I get up early. I go to goat yoga.
Goat yoga is amazing. A teacher leads us through positions, while a helper brings baby goats to people, guides a full-grown goat named Tinkerbell to stand on people in tabletop position, and generally ensures everyone gets as much goat access as they care for.
Afterward, I sit in the car and think about what to do. I could go back into Half Moon Bay, get lunch, return to the beach, say hello to the ocean. Or I could go home.
In the end, I realize I wasn’t super psyched to be in a between stage for a few more hours, my trunk full of my shit, my writing untouched for the day. I mostly wanted to be home, to pet the cats and write some fiction, to be in one place again and start the work of reacclimating to my life.

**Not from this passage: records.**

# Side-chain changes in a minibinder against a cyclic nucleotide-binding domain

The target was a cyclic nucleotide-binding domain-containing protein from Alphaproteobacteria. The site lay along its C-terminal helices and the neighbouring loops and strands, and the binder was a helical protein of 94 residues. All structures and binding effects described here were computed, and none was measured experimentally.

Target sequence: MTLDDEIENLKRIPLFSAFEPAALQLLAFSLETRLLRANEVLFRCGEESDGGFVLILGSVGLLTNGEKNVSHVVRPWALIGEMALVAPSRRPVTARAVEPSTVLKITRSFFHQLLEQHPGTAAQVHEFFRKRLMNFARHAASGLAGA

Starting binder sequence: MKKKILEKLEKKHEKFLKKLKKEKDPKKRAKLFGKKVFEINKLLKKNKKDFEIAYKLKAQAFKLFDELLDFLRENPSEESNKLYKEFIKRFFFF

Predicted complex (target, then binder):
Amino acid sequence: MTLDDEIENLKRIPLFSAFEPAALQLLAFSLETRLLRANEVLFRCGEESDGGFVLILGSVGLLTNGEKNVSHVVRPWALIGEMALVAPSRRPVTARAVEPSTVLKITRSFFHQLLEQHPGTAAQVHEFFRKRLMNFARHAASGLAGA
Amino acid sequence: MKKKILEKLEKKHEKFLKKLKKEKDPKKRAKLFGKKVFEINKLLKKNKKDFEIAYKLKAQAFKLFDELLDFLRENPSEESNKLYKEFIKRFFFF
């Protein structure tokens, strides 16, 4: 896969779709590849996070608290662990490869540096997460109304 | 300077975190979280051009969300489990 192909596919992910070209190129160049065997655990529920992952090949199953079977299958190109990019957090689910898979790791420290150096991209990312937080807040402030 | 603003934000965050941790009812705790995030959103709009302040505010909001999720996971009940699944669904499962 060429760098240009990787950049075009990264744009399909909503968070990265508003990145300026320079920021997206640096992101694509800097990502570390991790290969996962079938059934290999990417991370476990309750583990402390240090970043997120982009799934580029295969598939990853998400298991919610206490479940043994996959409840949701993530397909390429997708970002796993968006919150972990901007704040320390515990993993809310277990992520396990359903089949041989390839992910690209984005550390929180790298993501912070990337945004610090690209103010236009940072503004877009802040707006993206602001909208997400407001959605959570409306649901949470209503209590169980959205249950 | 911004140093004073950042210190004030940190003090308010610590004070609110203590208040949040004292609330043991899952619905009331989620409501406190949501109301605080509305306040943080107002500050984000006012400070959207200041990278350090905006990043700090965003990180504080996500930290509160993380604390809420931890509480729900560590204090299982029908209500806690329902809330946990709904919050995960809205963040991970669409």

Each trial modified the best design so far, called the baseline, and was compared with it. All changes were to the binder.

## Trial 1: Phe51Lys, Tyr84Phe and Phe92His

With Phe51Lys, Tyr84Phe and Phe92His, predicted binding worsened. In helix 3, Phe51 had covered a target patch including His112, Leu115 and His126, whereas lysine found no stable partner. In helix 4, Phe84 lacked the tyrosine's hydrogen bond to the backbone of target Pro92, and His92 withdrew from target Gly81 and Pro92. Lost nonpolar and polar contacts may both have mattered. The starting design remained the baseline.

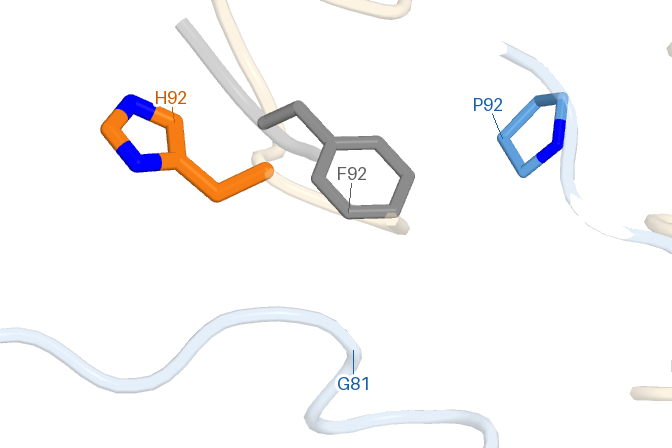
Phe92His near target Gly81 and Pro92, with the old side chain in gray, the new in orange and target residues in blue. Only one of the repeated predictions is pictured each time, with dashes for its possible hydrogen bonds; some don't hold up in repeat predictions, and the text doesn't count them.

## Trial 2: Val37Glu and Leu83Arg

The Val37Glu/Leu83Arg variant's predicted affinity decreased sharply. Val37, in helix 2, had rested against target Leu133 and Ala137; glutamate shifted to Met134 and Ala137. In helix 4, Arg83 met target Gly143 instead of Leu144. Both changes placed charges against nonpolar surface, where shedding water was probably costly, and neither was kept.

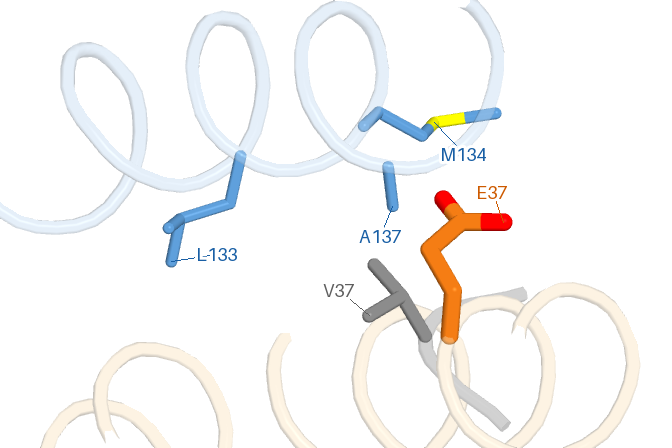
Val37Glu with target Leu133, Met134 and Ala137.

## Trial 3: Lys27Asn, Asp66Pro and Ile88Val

I drive home. I pass two recent and very bad car accidents on the way and do some thinking about how the thin line between a good day and a devastating one is so often just happenstance. I make it home. I eat lunch, pet cats, write a couple thousand words, and think about the week to come.
It isn’t going to be an easy one. However, after the thinking I’ve done this week, I feel more certain that I can handle it than I would’ve a week or two ago. There is change coming, most of which is probably not going to be anything I’ll consider good. But I’ll abide. I have resources and skills, and I have a newly sharpened sense of what I’m willing to put up with. The next few months may be tumultuous ones, but it’ll be ok. I studiously avoided putting together anything like a professional plan while I was on vacation, with the curious effect that I’m actually excited to do it this week. I’m excited to plot out the shape of the future.
I guess, in the end, that’s one measure of a successful vacation: concentrated avoidance of one’s life so that one doesn’t want to keep avoiding it. Welcome home.